The causes of these differences are complex and multifaceted. At Komodo Health, we’re dedicated to fighting bias and creating an equal-opportunity workplace. We start the same way we tackle healthcare’s biggest challenges: by transforming data into insights. Each year, we gather and analyze data related to our workforce composition, hiring process, pay practices, and belonging as a way to measure our progress, find any gaps that persist, and commit ourselves to improving diversity, equity, and inclusion (DEI) within our teams.  

#BreakingTheBias at Komodo Health

Representation within Komodo begins with our recruitment and hiring practices. In lieu of traditional job descriptions that emphasize years of experience or educational background, we use a “mission, outcomes, competencies” framework that addresses core skill sets to attract a more diverse candidate pool. We foster partnerships with organizations, including TechLadies, DiversityJobs and People Of Color In Tech, to source applicants and use a structured interview process with diverse panels trained in bias-reducing interviewing techniques. In FY22, women comprised 44% of applicants who chose to provide gender information and 47% of our hires made. 

At Komodo, pay parity means that all individuals in the same job at the same level are paid fairly relative to one another, regardless of identity. This is a foundational aspect of organizational inclusion and a clear way to demonstrate that we value the work and impact of each individual. Through the use of semiannual structured compensation reviews, we significantly improved pay parity at Komodo between 2019 to 2021, achieving pay parity by gender at the mid-senior and leadership levels, and reaching 97% pay parity for entry-level roles. With targeted efforts, we also improved pay parity in engineering roles from 91–95% in 2019 to 99% in 2021. 

We strive to give all Dragons the same career growth and promotion opportunities regardless of identity.

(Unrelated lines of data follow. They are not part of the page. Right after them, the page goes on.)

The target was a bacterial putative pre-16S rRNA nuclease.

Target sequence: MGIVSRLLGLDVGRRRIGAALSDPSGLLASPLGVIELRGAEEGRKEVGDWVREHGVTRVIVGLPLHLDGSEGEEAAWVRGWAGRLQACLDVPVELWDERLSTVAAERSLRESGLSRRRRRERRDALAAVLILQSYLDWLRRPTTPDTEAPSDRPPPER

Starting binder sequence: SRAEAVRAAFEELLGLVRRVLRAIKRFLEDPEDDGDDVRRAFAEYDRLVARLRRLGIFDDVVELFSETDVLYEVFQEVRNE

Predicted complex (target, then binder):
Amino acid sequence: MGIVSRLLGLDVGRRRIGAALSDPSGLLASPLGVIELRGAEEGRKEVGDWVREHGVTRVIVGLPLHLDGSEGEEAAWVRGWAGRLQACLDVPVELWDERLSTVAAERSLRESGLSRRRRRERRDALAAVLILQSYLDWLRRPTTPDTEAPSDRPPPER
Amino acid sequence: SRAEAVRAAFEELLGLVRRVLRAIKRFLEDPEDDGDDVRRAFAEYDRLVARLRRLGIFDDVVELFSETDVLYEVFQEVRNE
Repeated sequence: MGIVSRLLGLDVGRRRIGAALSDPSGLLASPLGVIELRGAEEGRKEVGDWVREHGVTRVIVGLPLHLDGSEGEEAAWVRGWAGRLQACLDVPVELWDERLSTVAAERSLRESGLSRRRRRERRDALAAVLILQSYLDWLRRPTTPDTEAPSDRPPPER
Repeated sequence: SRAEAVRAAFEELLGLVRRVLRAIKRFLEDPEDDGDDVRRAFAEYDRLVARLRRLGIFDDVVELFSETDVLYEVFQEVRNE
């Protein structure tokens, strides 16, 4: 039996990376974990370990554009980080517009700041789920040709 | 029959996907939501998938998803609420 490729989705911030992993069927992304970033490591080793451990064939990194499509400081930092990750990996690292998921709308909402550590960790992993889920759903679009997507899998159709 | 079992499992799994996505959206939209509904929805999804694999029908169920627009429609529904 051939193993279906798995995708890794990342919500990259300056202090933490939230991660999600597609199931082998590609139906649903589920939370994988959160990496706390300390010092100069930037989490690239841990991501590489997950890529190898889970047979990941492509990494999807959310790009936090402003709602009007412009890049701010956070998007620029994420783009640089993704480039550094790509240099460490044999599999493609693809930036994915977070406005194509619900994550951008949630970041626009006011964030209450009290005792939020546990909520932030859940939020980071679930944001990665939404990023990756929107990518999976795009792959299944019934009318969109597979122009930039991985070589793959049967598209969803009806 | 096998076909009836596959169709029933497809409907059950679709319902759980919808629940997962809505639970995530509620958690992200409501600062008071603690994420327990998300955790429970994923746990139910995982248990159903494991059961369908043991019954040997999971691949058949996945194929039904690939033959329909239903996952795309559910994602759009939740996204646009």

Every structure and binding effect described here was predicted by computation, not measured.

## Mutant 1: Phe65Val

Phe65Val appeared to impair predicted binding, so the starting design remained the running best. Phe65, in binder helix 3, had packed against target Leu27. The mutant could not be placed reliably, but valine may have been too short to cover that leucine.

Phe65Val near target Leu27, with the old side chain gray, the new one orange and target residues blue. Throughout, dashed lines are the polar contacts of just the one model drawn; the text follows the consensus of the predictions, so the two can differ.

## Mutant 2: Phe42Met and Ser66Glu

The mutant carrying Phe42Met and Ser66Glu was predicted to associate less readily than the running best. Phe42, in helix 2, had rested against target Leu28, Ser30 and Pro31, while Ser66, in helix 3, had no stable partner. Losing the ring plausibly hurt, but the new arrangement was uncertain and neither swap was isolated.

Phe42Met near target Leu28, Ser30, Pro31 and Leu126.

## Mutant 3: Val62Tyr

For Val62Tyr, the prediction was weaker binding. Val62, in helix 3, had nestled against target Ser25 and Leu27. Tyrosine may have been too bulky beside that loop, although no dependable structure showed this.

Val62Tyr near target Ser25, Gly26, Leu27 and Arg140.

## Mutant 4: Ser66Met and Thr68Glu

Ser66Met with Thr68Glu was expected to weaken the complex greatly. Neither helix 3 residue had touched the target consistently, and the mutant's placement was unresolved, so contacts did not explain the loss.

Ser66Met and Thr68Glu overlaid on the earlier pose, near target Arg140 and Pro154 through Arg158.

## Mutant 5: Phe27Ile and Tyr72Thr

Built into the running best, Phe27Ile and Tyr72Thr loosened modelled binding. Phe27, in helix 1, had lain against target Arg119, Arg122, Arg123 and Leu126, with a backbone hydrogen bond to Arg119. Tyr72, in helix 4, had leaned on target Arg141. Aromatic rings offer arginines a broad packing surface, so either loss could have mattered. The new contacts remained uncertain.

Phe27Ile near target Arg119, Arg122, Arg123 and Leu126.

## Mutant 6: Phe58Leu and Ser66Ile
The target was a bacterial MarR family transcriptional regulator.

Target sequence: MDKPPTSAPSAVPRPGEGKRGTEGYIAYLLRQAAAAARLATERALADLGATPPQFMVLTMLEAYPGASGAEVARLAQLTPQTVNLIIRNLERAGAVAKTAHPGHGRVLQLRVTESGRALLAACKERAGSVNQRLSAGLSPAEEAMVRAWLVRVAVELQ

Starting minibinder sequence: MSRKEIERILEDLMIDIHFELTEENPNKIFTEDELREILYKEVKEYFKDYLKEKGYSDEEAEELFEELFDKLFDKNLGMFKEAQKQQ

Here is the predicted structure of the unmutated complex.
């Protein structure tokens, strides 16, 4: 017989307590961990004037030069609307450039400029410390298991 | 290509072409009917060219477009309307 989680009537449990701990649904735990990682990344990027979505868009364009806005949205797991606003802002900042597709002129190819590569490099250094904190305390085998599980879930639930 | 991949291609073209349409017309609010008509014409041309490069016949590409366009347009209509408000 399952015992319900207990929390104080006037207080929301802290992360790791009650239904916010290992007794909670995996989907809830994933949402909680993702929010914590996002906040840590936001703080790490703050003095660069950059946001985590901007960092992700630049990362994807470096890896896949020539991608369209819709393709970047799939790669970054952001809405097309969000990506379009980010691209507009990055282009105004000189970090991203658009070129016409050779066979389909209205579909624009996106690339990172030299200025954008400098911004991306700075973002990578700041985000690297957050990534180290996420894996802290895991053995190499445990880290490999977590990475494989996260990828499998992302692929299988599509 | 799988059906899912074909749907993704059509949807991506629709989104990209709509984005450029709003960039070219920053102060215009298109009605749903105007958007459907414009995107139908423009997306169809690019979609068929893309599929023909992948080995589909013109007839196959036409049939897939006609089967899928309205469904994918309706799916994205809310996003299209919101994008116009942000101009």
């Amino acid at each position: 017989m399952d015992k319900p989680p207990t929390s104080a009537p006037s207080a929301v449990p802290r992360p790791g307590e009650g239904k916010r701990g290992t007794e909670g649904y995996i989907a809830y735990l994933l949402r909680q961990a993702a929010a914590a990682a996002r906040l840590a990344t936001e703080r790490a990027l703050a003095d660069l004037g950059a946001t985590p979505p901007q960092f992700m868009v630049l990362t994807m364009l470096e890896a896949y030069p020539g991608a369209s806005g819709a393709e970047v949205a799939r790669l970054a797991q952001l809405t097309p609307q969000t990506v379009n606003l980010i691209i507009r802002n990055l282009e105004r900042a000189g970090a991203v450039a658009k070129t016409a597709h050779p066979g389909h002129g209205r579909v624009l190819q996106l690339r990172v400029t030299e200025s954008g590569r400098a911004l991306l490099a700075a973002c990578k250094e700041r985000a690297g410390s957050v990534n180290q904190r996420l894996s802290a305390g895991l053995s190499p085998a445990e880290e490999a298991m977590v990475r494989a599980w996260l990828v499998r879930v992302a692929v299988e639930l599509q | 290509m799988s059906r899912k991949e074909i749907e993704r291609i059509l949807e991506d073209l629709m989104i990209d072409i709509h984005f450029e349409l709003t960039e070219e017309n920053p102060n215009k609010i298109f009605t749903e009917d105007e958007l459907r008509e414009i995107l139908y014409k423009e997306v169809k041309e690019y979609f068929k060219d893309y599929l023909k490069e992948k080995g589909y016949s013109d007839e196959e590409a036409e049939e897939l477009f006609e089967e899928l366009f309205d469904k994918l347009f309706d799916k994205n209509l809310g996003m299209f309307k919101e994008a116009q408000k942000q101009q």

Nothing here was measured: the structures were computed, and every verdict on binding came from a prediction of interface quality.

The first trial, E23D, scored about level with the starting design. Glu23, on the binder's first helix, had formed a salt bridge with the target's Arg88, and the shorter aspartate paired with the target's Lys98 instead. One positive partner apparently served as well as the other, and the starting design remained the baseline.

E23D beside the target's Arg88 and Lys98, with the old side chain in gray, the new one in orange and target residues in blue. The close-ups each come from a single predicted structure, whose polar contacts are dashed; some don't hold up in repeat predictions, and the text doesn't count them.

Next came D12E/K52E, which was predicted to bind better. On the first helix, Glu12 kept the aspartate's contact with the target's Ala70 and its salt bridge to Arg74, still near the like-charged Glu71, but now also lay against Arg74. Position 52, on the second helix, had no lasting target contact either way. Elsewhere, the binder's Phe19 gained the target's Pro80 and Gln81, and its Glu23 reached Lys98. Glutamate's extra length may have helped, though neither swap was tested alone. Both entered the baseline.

Our review processes focus on outcomes and are calibrated by our People team to minimize bias and drive consistency. In 2020, women at Komodo were promoted at a slightly higher rate than men (at least 12% versus 10–11%, respectively, depending on role). In 2021, we doubled representation of women in leadership roles—today, the percentage of women in leadership mirrors that of our workforce overall. We encourage allyship and mentorship through efforts like Varanidae, a community of women and allies supporting each other personally and professionally. And we help Dragons explore new opportunities within Komodo via internal transfers— nearly 7% of our workforce took on a new opportunity in another role or team last year.

Accountability + Action

Approaches to tackling gender bias should be as ubiquitous as the issues themselves, and accountability is key to overcome them. We repeat it often in our work here: measuring something unlocks new potential to change it. We have committed to measuring and reporting the results of our DEI initiatives through our annual DEI report, and believe that by evaluating, measuring, and reporting our performance in areas like gender representation and pay parity, we can better understand and address our progress and create a more equitable Komodo Health. 

Creating a diverse and inclusive company is integral to our culture and business success. We remain committed to identifying tangible ways to make Komodo Health a more equitable place. As we analyze the latest data, we’ll be looking at where we delivered on these commitments, where we might have struggled, and what we can learn and improve on as we move forward.